= What is needed =
Although pictures appear in the records, the copy must leave them out and match everything else exactly.
Start of Supplied material
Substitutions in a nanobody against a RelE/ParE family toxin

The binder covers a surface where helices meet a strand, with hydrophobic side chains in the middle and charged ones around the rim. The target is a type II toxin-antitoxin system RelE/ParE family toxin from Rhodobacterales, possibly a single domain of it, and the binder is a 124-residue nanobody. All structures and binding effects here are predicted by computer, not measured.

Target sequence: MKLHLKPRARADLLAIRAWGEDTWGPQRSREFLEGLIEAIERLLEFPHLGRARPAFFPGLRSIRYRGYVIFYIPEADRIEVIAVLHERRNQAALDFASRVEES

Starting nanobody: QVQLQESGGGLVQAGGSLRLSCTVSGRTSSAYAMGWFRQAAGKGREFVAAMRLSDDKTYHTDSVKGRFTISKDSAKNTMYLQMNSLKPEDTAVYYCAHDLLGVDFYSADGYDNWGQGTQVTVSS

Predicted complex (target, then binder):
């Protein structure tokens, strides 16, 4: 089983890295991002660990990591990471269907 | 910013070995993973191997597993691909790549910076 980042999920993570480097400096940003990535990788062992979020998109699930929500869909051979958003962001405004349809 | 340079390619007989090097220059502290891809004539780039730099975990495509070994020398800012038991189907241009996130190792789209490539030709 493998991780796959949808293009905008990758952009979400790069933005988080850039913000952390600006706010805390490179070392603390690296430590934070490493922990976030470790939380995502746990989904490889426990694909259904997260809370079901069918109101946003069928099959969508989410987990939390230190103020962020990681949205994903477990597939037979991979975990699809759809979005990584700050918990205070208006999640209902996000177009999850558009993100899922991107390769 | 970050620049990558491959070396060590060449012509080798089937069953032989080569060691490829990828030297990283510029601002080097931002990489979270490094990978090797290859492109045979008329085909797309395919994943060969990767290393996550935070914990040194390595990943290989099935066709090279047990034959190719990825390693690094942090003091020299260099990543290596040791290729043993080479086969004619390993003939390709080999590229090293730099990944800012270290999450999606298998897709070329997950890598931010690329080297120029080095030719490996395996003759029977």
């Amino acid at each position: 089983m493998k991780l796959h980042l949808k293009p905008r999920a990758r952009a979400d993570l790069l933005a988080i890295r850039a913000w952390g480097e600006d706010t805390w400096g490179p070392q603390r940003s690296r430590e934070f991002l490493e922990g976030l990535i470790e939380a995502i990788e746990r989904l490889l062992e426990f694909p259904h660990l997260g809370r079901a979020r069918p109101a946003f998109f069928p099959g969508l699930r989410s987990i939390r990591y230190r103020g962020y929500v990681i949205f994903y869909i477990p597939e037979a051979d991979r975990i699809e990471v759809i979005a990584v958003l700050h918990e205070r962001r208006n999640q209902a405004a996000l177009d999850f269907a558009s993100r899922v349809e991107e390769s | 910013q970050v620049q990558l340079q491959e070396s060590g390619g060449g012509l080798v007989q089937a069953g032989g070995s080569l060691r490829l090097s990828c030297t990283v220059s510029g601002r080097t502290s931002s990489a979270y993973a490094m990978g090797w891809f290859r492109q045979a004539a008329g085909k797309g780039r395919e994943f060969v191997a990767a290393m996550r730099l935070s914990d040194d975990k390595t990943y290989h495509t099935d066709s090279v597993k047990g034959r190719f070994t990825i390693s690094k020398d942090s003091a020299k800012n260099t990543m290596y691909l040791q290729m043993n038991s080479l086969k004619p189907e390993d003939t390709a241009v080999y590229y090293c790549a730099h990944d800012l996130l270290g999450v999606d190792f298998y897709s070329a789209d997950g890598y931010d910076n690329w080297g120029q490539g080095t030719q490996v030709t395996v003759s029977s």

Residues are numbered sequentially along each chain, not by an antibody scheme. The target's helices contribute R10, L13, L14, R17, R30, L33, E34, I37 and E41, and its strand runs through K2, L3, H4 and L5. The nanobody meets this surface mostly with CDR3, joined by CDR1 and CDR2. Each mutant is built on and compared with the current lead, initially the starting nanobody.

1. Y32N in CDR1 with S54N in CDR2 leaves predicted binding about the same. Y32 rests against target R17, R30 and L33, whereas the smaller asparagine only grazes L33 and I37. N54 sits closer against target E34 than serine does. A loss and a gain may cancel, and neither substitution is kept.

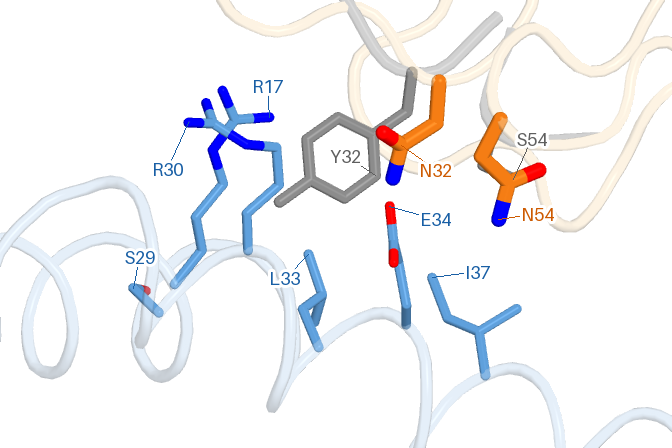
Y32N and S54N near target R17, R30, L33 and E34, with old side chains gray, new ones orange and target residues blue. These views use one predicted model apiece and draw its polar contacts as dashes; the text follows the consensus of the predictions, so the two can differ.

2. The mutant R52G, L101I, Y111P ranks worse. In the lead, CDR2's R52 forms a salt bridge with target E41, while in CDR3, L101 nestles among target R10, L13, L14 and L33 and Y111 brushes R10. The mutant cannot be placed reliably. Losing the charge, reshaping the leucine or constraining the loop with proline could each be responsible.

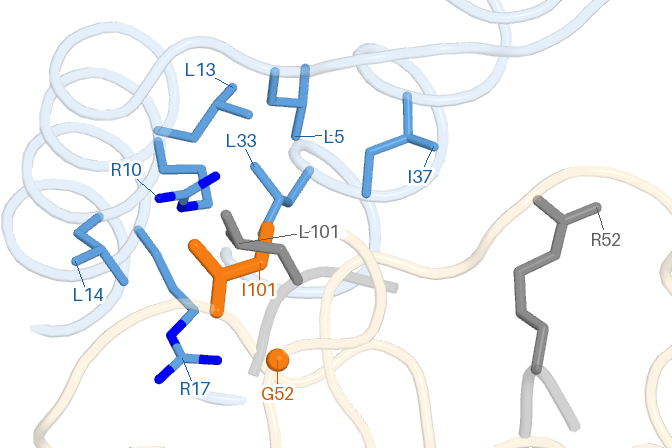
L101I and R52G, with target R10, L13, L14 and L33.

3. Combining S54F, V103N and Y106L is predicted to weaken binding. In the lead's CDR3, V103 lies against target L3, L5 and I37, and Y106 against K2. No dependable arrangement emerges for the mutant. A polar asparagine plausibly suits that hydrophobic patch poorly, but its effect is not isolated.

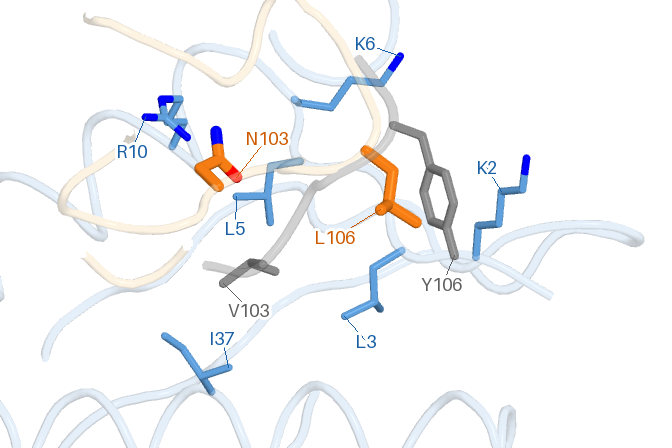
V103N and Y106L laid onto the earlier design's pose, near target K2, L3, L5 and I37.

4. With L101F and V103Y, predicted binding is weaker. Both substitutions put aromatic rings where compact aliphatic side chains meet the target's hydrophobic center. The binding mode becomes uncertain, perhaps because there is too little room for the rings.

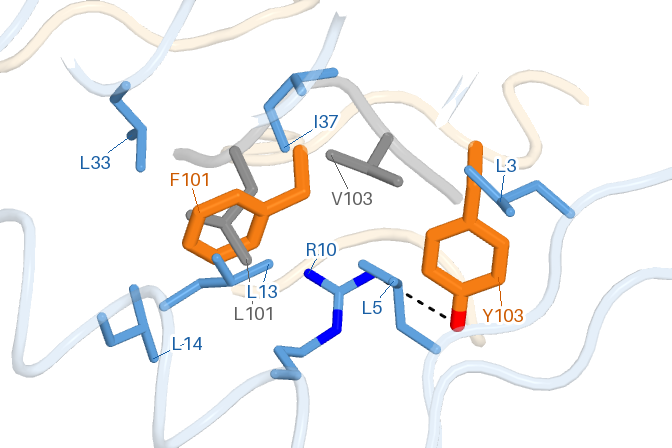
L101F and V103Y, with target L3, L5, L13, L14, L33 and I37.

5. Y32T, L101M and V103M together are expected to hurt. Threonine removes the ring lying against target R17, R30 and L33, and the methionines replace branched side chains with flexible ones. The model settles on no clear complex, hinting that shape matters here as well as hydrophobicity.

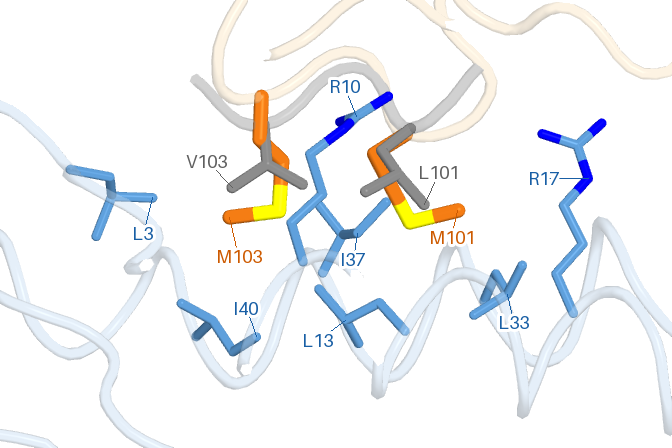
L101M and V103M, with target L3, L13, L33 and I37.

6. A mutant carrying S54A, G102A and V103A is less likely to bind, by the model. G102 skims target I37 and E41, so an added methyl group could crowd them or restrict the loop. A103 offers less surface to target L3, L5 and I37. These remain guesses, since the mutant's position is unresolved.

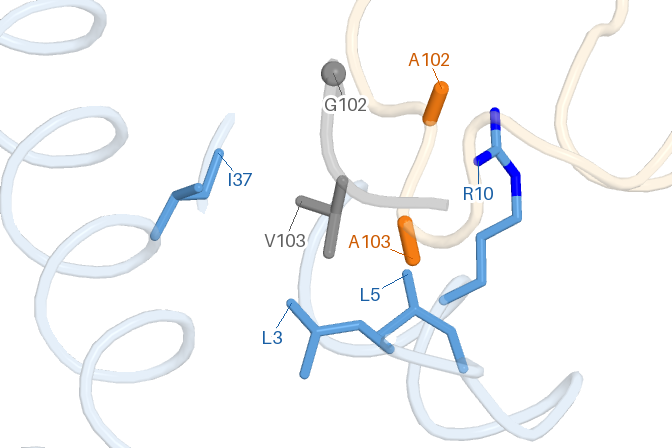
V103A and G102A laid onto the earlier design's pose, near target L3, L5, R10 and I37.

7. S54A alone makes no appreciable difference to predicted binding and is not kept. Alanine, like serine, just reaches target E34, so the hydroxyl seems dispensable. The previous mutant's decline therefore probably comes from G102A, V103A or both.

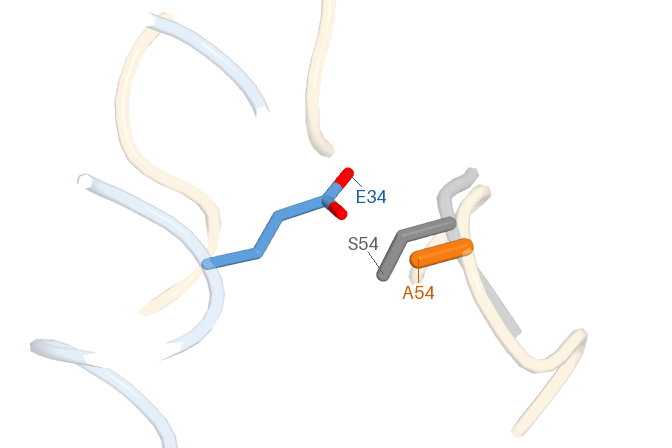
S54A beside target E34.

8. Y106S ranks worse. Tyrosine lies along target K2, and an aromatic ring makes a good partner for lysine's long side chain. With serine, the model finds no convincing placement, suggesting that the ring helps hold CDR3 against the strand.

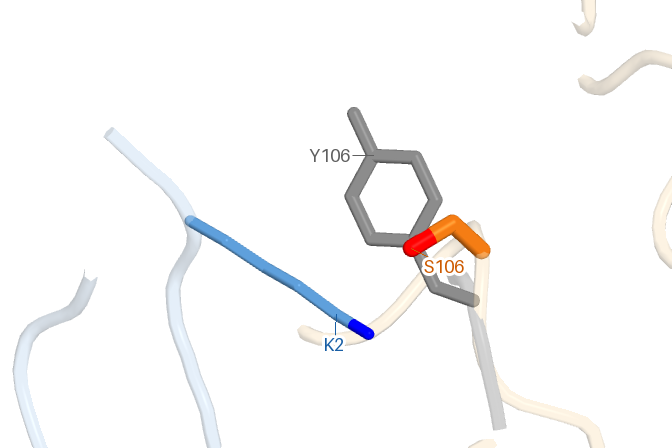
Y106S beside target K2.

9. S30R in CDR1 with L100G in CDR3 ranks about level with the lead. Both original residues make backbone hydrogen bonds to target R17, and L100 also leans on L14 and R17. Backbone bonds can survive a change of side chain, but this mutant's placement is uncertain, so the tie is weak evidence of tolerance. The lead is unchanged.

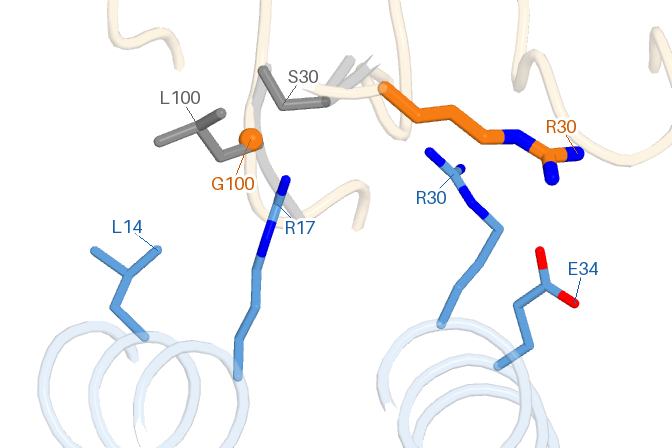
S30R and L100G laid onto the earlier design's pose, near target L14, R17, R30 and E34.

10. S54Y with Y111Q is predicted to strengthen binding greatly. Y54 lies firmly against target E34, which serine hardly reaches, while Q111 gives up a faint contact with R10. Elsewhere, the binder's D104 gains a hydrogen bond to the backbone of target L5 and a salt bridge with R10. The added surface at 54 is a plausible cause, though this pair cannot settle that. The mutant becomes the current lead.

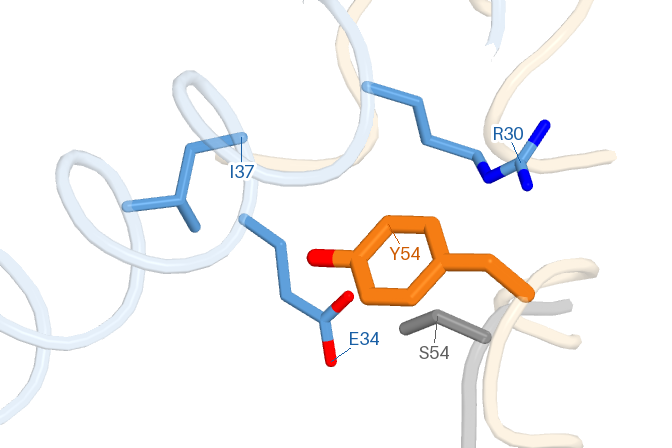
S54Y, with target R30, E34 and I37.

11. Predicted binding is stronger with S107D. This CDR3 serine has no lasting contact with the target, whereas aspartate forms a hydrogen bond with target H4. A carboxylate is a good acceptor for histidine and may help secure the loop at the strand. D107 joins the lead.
End of Supplied material
= Solution for this problem =
Substitutions in a nanobody against a RelE/ParE family toxin

The binder covers a surface where helices meet a strand, with hydrophobic side chains in the middle and charged ones around the rim. The target is a type II toxin-antitoxin system RelE/ParE family toxin from Rhodobacterales, possibly a single domain of it, and the binder is a 124-residue nanobody. All structures and binding effects here are predicted by computer, not measured.

Target sequence: MKLHLKPRARADLLAIRAWGEDTWGPQRSREFLEGLIEAIERLLEFPHLGRARPAFFPGLRSIRYRGYVIFYIPEADRIEVIAVLHERRNQAALDFASRVEES

Starting nanobody: QVQLQESGGGLVQAGGSLRLSCTVSGRTSSAYAMGWFRQAAGKGREFVAAMRLSDDKTYHTDSVKGRFTISKDSAKNTMYLQMNSLKPEDTAVYYCAHDLLGVDFYSADGYDNWGQGTQVTVSS

Predicted complex (target, then binder):
């Protein structure tokens, strides 16, 4: 089983890295991002660990990591990471269907 | 910013070995993973191997597993691909790549910076 980042999920993570480097400096940003990535990788062992979020998109699930929500869909051979958003962001405004349809 | 340079390619007989090097220059502290891809004539780039730099975990495509070994020398800012038991189907241009996130190792789209490539030709 493998991780796959949808293009905008990758952009979400790069933005988080850039913000952390600006706010805390490179070392603390690296430590934070490493922990976030470790939380995502746990989904490889426990694909259904997260809370079901069918109101946003069928099959969508989410987990939390230190103020962020990681949205994903477990597939037979991979975990699809759809979005990584700050918990205070208006999640209902996000177009999850558009993100899922991107390769 | 970050620049990558491959070396060590060449012509080798089937069953032989080569060691490829990828030297990283510029601002080097931002990489979270490094990978090797290859492109045979008329085909797309395919994943060969990767290393996550935070914990040194390595990943290989099935066709090279047990034959190719990825390693690094942090003091020299260099990543290596040791290729043993080479086969004619390993003939390709080999590229090293730099990944800012270290999450999606298998897709070329997950890598931010690329080297120029080095030719490996395996003759029977």
């Amino acid at each position: 089983m493998k991780l796959h980042l949808k293009p905008r999920a990758r952009a979400d993570l790069l933005a988080i890295r850039a913000w952390g480097e600006d706010t805390w400096g490179p070392q603390r940003s690296r430590e934070f991002l490493e922990g976030l990535i470790e939380a995502i990788e746990r989904l490889l062992e426990f694909p259904h660990l997260g809370r079901a979020r069918p109101a946003f998109f069928p099959g969508l699930r989410s987990i939390r990591y230190r103020g962020y929500v990681i949205f994903y869909i477990p597939e037979a051979d991979r975990i699809e990471v759809i979005a990584v958003l700050h918990e205070r962001r208006n999640q209902a405004a996000l177009d999850f269907a558009s993100r899922v349809e991107e390769s | 910013q970050v620049q990558l340079q491959e070396s060590g390619g060449g012509l080798v007989q089937a069953g032989g070995s080569l060691r490829l090097s990828c030297t990283v220059s510029g601002r080097t502290s931002s990489a979270y993973a490094m990978g090797w891809f290859r492109q045979a004539a008329g085909k797309g780039r395919e994943f060969v191997a990767a290393m996550r730099l935070s914990d040194d975990k390595t990943y290989h495509t099935d066709s090279v597993k047990g034959r190719f070994t990825i390693s690094k020398d942090s003091a020299k800012n260099t990543m290596y691909l040791q290729m043993n038991s080479l086969k004619p189907e390993d003939t390709a241009v080999y590229y090293c790549a730099h990944d800012l996130l270290g999450v999606d190792f298998y897709s070329a789209d997950g890598y931010d910076n690329w080297g120029q490539g080095t030719q490996v030709t395996v003759s029977s």

Residues are numbered sequentially along each chain, not by an antibody scheme. The target's helices contribute R10, L13, L14, R17, R30, L33, E34, I37 and E41, and its strand runs through K2, L3, H4 and L5. The nanobody meets this surface mostly with CDR3, joined by CDR1 and CDR2. Each mutant is built on and compared with the current lead, initially the starting nanobody.

1. Y32N in CDR1 with S54N in CDR2 leaves predicted binding about the same. Y32 rests against target R17, R30 and L33, whereas the smaller asparagine only grazes L33 and I37. N54 sits closer against target E34 than serine does. A loss and a gain may cancel, and neither substitution is kept.

Y32N and S54N near target R17, R30, L33 and E34, with old side chains gray, new ones orange and target residues blue. These views use one predicted model apiece and draw its polar contacts as dashes; the text follows the consensus of the predictions, so the two can differ.

2. The mutant R52G, L101I, Y111P ranks worse. In the lead, CDR2's R52 forms a salt bridge with target E41, while in CDR3, L101 nestles among target R10, L13, L14 and L33 and Y111 brushes R10. The mutant cannot be placed reliably. Losing the charge, reshaping the leucine or constraining the loop with proline could each be responsible.

L101I and R52G, with target R10, L13, L14 and L33.

3. Combining S54F, V103N and Y106L is predicted to weaken binding. In the lead's CDR3, V103 lies against target L3, L5 and I37, and Y106 against K2. No dependable arrangement emerges for the mutant. A polar asparagine plausibly suits that hydrophobic patch poorly, but its effect is not isolated.

V103N and Y106L laid onto the earlier design's pose, near target K2, L3, L5 and I37.

4. With L101F and V103Y, predicted binding is weaker. Both substitutions put aromatic rings where compact aliphatic side chains meet the target's hydrophobic center. The binding mode becomes uncertain, perhaps because there is too little room for the rings.

L101F and V103Y, with target L3, L5, L13, L14, L33 and I37.

5. Y32T, L101M and V103M together are expected to hurt. Threonine removes the ring lying against target R17, R30 and L33, and the methionines replace branched side chains with flexible ones. The model settles on no clear complex, hinting that shape matters here as well as hydrophobicity.

L101M and V103M, with target L3, L13, L33 and I37.

6. A mutant carrying S54A, G102A and V103A is less likely to bind, by the model. G102 skims target I37 and E41, so an added methyl group could crowd them or restrict the loop. A103 offers less surface to target L3, L5 and I37. These remain guesses, since the mutant's position is unresolved.

V103A and G102A laid onto the earlier design's pose, near target L3, L5, R10 and I37.

7. S54A alone makes no appreciable difference to predicted binding and is not kept. Alanine, like serine, just reaches target E34, so the hydroxyl seems dispensable. The previous mutant's decline therefore probably comes from G102A, V103A or both.

S54A beside target E34.

8. Y106S ranks worse. Tyrosine lies along target K2, and an aromatic ring makes a good partner for lysine's long side chain. With serine, the model finds no convincing placement, suggesting that the ring helps hold CDR3 against the strand.

Y106S beside target K2.

9. S30R in CDR1 with L100G in CDR3 ranks about level with the lead. Both original residues make backbone hydrogen bonds to target R17, and L100 also leans on L14 and R17. Backbone bonds can survive a change of side chain, but this mutant's placement is uncertain, so the tie is weak evidence of tolerance. The lead is unchanged.

S30R and L100G laid onto the earlier design's pose, near target L14, R17, R30 and E34.

10. S54Y with Y111Q is predicted to strengthen binding greatly. Y54 lies firmly against target E34, which serine hardly reaches, while Q111 gives up a faint contact with R10. Elsewhere, the binder's D104 gains a hydrogen bond to the backbone of target L5 and a salt bridge with R10. The added surface at 54 is a plausible cause, though this pair cannot settle that. The mutant becomes the current lead.

S54Y, with target R30, E34 and I37.

11. Predicted binding is stronger with S107D. This CDR3 serine has no lasting contact with the target, whereas aspartate forms a hydrogen bond with target H4. A carboxylate is a good acceptor for histidine and may help secure the loop at the strand. D107 joins the lead.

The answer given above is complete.